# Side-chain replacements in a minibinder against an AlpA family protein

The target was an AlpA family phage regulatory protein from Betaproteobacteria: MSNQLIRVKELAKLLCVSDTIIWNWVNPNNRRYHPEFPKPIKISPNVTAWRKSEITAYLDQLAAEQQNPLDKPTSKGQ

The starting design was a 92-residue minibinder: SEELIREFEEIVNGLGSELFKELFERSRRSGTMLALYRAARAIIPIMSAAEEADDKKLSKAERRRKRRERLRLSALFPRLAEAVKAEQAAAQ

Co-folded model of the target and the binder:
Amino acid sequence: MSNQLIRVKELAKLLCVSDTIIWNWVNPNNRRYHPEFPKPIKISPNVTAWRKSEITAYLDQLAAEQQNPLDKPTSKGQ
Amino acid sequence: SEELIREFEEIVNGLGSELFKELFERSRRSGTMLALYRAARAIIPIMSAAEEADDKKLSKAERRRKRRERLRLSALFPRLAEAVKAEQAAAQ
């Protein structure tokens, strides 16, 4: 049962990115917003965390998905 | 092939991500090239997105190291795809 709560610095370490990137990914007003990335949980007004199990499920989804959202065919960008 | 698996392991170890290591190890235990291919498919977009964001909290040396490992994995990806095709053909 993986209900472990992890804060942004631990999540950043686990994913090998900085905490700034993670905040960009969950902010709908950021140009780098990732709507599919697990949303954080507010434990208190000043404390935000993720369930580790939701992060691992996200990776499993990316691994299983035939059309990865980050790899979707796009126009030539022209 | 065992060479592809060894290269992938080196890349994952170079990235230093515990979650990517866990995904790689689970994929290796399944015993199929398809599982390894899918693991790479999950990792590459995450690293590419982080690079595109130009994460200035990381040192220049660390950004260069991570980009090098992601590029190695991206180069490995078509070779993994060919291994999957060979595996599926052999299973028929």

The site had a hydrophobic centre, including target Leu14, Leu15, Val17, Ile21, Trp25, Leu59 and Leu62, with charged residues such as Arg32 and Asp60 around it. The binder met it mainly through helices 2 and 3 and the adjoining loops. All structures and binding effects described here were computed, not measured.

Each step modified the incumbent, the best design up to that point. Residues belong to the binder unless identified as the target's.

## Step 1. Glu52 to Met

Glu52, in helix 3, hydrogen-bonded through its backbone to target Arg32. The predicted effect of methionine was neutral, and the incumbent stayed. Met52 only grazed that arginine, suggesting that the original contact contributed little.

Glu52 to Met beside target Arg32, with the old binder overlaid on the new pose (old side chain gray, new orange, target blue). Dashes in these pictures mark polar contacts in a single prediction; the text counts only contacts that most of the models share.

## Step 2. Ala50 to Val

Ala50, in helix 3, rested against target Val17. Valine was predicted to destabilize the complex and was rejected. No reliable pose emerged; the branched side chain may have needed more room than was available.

> What you should do
Beginning at the line with "Glu52, in helix" and stopping after the line with "## Step 2. Ala50 to Val", please write out every line of the data above exactly and nothing else.

> Task result
Glu52, in helix 3, hydrogen-bonded through its backbone to target Arg32. The predicted effect of methionine was neutral, and the incumbent stayed. Met52 only grazed that arginine, suggesting that the original contact contributed little.

Glu52 to Met beside target Arg32, with the old binder overlaid on the new pose (old side chain gray, new orange, target blue). Dashes in these pictures mark polar contacts in a single prediction; the text counts only contacts that most of the models share.

## Step 2. Ala50 to Val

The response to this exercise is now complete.